> [WHAT NEEDS TO BE DONE]:
Where a line of the data below has the string "laid", copy that line.

> [DATA]:

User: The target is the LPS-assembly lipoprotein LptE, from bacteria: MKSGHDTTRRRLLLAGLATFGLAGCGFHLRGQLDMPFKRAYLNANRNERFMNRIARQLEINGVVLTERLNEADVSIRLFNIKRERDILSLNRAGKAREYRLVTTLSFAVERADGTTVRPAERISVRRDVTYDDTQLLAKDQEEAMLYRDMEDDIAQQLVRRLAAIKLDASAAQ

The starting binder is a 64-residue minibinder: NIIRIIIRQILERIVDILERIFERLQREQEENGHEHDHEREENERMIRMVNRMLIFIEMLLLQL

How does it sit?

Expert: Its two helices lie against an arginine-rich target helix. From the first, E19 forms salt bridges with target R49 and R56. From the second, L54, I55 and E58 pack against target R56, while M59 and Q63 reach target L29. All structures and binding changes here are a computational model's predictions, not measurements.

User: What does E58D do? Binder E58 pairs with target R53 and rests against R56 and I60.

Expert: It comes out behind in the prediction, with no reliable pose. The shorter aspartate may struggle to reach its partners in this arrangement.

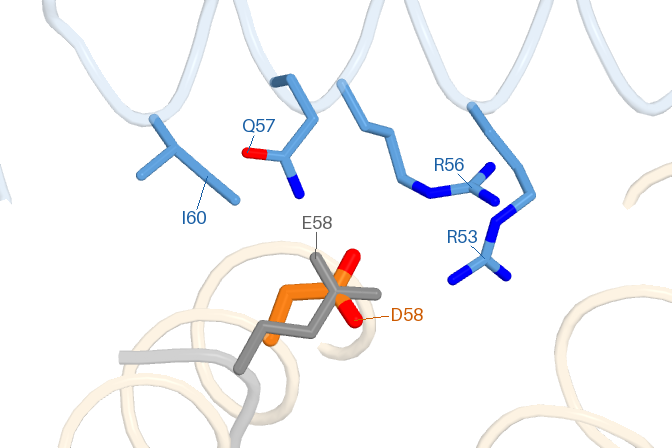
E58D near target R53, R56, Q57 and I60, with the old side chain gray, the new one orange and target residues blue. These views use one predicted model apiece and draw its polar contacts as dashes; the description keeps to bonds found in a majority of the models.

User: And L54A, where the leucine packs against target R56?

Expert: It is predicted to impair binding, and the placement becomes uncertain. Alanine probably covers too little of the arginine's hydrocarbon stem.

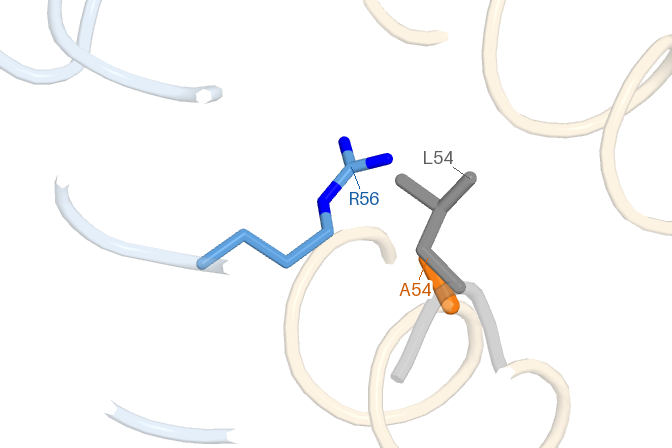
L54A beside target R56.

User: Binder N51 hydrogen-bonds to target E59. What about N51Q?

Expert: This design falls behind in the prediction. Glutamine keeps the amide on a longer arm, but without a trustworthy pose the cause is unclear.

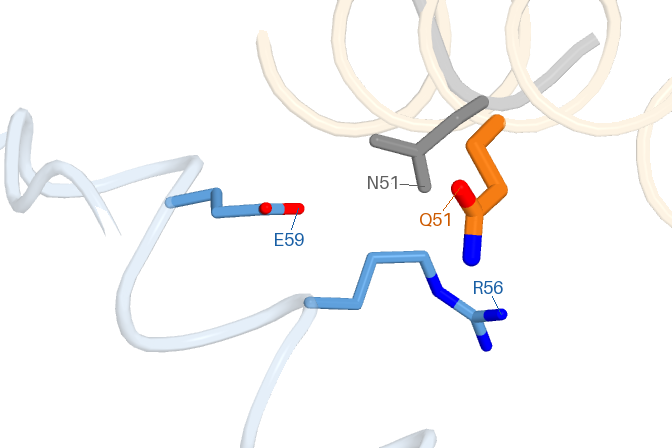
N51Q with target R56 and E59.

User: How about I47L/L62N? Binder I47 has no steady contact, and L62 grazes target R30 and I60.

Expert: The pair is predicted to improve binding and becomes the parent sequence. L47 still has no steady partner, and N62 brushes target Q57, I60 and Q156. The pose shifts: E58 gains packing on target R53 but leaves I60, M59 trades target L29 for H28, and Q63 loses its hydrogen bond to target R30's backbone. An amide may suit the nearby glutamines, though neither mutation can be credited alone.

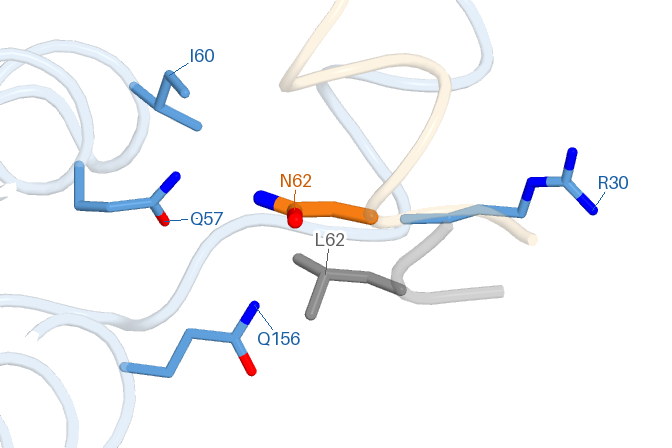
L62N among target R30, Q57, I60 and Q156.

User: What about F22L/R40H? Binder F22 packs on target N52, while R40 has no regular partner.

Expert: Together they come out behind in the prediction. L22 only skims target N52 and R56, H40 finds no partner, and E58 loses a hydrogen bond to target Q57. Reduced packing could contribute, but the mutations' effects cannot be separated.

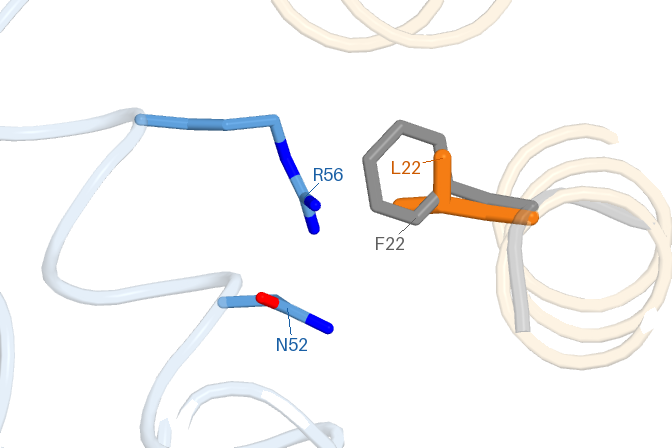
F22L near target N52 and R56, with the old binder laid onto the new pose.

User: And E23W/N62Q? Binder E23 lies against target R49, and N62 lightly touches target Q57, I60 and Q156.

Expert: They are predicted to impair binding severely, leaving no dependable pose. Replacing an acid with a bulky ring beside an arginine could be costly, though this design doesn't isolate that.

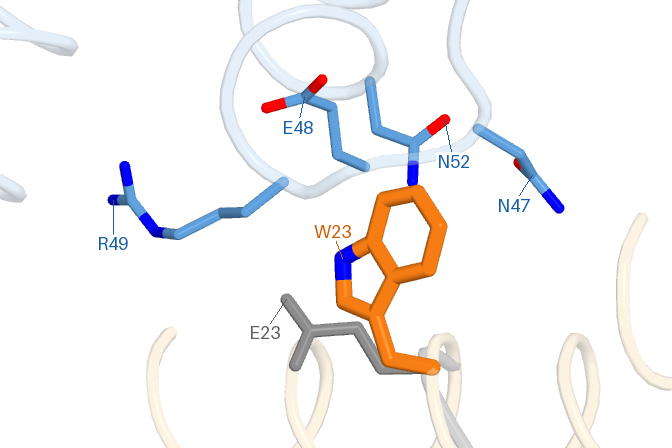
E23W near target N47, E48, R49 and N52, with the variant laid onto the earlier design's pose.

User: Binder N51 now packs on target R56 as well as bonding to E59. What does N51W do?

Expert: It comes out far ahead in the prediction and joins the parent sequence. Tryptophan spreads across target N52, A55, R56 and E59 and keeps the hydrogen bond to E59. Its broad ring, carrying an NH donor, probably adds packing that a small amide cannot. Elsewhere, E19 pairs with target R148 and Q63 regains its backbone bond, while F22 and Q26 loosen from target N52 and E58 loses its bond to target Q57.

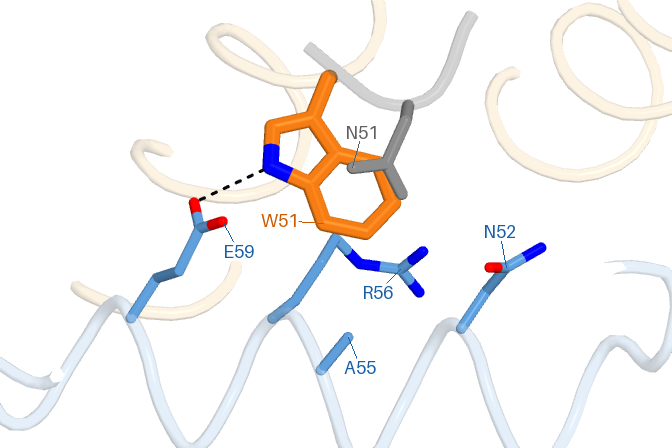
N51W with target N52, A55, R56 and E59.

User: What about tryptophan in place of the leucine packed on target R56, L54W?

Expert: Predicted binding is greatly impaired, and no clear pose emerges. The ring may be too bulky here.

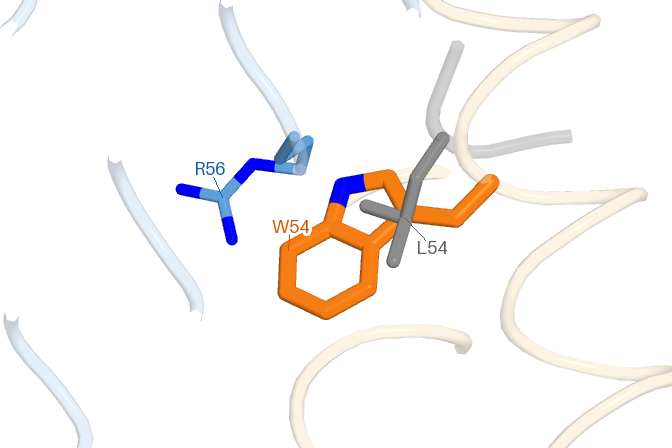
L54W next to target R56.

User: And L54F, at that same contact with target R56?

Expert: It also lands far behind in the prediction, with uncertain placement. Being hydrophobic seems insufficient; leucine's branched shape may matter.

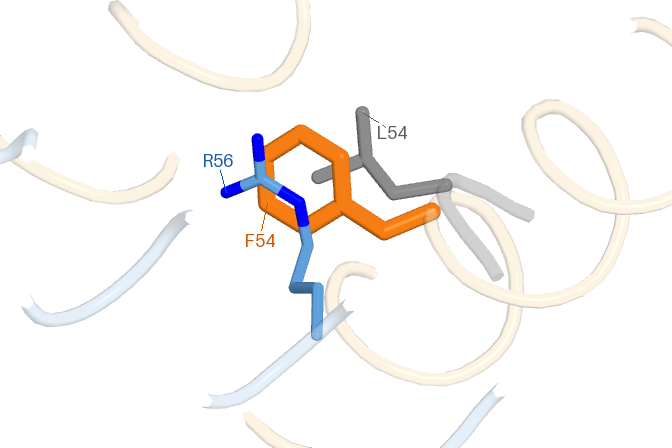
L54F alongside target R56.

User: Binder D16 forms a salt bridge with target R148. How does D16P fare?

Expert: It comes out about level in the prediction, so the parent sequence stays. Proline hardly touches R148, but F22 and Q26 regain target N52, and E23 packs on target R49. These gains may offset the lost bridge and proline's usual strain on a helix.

> [TASK RESULT]:
F22L near target N52 and R56, with the old binder laid onto the new pose.
E23W near target N47, E48, R49 and N52, with the variant laid onto the earlier design's pose.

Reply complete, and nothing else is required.